Springville- The wood bee which was held for the M. E. church recently was well attended. A nice supply of fuel was secured so we can venture into the coming winter without any fear. Thanks to James Blakeslee and the many willing workers who came with axes and teams and did the work so cheerfully.
Little Meadows - The Little Meadows Telephone and Tel. Co. is now rushing the work on their line. The poles are mainly distributed; a part set and the stringing of the wire will be commenced at once between here and Friendsville.
Lake View - Three children belonging to Mr. and Mrs. Morris Potter, of Lake View, died Nov. 23d, 1905. The nature of the disease was not discovered until two of the children had died. Much excitement prevails at Lake View, for fear of the disease spreading, as a number were exposed.
Flynn, Middletown Twp. - The select party at Jerry Lane's, Thursday evening last, was a glittering success. The evening was spent in games and song--finished with a two-step, after which refreshments were served.

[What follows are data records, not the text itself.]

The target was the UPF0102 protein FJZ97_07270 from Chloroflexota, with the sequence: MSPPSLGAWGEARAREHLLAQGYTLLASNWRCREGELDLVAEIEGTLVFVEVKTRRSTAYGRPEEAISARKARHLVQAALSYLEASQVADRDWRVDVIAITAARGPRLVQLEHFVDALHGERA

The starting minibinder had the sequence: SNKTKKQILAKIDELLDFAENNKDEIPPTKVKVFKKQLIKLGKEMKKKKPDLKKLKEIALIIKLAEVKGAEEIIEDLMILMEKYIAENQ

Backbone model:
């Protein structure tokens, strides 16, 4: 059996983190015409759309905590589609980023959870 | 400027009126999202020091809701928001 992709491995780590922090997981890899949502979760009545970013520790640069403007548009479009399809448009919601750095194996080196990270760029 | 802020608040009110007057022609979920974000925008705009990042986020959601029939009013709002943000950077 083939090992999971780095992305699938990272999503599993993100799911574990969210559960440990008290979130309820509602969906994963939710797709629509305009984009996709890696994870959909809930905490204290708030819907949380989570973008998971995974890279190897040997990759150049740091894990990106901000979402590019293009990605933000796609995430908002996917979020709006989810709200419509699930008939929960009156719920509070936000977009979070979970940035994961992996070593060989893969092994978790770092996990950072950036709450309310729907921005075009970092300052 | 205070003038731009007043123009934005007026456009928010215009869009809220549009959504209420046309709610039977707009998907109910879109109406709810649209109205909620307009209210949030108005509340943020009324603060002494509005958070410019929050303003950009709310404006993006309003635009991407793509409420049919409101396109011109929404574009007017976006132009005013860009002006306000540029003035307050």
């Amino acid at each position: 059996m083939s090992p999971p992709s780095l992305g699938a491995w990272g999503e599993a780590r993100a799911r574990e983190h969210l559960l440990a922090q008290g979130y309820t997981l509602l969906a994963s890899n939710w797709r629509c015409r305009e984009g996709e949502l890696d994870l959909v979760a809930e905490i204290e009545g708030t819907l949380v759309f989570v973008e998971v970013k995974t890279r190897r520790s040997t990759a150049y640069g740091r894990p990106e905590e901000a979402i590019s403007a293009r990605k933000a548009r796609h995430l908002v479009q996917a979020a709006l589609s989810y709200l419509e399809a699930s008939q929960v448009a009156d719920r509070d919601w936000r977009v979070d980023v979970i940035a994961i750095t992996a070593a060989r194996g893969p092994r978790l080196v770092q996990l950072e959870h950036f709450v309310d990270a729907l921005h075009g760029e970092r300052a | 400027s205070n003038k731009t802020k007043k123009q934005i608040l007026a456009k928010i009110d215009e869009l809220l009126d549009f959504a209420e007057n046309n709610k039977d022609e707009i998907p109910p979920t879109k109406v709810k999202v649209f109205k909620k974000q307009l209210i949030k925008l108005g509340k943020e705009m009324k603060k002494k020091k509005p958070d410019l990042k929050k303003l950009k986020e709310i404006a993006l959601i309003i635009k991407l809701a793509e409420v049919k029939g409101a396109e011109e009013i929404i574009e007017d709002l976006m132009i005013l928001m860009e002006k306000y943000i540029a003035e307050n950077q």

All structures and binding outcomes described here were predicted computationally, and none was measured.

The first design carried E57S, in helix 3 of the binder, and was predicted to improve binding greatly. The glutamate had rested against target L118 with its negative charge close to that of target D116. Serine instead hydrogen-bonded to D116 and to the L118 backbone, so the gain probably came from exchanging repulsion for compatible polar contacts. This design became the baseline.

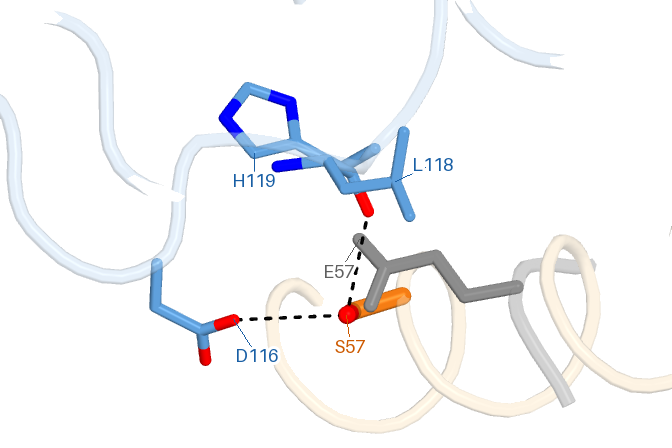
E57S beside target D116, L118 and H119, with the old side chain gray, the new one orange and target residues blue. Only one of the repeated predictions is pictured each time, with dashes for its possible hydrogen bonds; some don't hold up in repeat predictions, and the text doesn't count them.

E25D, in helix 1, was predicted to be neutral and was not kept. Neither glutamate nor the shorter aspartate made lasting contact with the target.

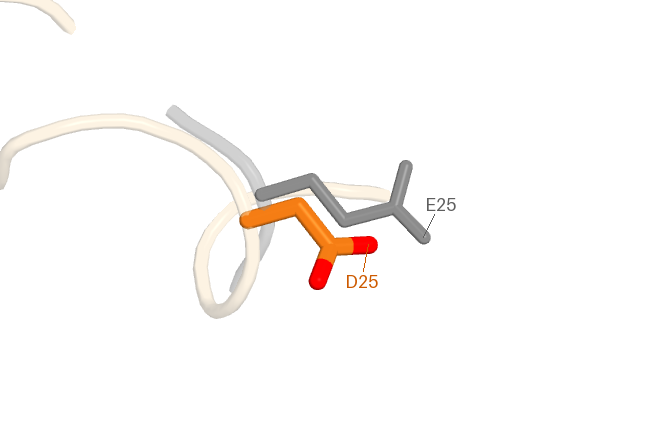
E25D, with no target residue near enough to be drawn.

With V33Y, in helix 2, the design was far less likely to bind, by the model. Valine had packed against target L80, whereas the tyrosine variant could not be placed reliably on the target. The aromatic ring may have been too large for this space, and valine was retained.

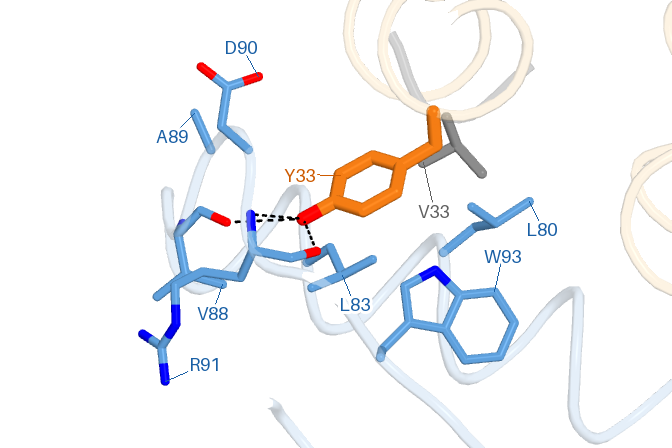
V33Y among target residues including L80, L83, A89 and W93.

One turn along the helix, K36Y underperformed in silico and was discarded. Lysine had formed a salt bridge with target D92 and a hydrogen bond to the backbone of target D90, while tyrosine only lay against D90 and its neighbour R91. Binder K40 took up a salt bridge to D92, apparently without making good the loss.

Uniondale - We are very glad to hear that two of our townsmen, George Esmay and Arthur Foster are getting along nicely. They were hurt in an Erie train wreck at the upper end of Carbondale yard. They failed to give the Flyer the right of way and ran into another engine. They had better change the name of the "Old Reliable" Erie to "Liable to get wrecked." They have been very unfortunate in having several wrecks lately on the Jefferson branch.
Montrose - Rev. J. W. H. Johnson, of Norwich NY, preached in the A.M.E. Zion church, Sunday. Rev. Johnson is now in charge of three churches, located in Norwich, Deposit and Montrose, making this church a call once a month. He is recovering from quite a severe illness.

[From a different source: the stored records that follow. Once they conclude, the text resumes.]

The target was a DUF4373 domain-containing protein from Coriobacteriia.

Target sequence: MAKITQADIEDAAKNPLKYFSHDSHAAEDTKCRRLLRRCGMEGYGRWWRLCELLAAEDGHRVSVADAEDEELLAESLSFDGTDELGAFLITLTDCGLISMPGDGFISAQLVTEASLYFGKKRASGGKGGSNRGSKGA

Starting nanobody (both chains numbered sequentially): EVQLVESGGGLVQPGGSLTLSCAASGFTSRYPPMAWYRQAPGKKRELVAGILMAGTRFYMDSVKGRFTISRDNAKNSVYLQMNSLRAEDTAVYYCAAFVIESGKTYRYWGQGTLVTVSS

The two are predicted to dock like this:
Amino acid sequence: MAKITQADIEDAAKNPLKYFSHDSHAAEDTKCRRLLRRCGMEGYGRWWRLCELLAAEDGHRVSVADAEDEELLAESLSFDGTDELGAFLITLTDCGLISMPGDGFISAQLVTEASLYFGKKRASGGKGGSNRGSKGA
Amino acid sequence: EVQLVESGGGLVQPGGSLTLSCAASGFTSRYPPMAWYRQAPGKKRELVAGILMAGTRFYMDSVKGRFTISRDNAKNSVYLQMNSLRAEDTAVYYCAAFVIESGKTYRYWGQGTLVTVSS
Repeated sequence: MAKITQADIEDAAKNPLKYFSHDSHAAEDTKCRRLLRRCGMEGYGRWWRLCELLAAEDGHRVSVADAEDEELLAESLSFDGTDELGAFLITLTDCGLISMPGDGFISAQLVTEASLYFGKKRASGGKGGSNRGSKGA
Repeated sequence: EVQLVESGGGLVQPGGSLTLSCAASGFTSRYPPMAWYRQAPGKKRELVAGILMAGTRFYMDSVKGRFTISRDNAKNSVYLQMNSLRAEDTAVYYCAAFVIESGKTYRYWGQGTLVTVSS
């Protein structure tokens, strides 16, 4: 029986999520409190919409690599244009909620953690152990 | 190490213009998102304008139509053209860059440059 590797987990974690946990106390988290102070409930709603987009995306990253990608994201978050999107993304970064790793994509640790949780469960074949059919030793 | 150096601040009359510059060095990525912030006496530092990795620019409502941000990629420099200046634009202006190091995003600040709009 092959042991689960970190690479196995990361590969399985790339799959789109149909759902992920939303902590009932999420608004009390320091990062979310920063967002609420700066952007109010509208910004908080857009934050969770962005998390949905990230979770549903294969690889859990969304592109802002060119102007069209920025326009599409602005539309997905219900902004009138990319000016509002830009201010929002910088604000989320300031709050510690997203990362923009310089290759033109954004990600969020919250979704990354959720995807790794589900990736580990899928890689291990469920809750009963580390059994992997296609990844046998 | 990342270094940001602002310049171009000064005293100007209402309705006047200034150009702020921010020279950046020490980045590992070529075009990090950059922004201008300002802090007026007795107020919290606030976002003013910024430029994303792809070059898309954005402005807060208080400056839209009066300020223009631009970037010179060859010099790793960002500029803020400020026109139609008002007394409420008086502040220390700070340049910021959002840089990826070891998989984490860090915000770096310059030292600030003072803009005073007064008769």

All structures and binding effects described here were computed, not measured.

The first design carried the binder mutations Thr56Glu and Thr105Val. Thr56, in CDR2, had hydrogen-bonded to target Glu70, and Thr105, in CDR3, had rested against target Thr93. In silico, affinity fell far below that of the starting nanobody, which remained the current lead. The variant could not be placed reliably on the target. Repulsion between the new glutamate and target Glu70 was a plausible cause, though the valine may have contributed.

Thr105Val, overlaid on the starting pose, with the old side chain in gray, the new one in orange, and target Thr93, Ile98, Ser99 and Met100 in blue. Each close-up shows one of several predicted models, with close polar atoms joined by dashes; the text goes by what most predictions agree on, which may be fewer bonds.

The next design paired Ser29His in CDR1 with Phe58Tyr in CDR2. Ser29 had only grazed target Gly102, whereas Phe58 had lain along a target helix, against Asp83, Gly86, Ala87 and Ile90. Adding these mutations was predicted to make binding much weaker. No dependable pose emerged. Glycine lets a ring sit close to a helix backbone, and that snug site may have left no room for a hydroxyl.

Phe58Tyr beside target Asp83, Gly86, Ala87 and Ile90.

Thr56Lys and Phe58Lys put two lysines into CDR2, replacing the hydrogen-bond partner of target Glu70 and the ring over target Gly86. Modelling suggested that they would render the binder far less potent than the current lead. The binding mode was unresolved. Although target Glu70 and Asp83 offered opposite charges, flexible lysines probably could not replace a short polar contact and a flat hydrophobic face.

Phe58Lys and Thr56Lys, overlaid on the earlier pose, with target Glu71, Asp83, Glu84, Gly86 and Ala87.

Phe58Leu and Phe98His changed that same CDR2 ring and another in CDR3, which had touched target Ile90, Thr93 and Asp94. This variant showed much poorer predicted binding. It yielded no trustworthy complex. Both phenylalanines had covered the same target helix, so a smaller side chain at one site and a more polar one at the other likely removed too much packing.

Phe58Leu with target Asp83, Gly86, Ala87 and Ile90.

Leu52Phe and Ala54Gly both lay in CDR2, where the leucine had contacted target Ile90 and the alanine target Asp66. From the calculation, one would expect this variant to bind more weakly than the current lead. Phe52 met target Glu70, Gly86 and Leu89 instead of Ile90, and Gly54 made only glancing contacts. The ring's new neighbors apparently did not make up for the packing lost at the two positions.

Forest City - "It's Mr. Dooley" - He's arranging to toot weather signals in Honesdale. We note by the papers that Mr. Dooley, who floated about Forest City recently, getting up a weather signal card, is now in Honesdale. The papers say the whistles will toot the signals for the coming 24 hours each evening. Perhaps we'll hear them.
News Briefs: Many automobiles toot their horns as though it were a notice to the farmers to get off the earth. They have got some new tooters now with two, three and four notes and they call them Gabriel's trumpets. They are self blowing and are calculated to throw a scare into a horse that will make a war charger of a plow plug on short notice. One of these whistling calliopes with four notes seems liable to cause any old saw-horse to get action and ginger and fly the road. AND Nineteen deaths from football have occurred in this country during the season just closed.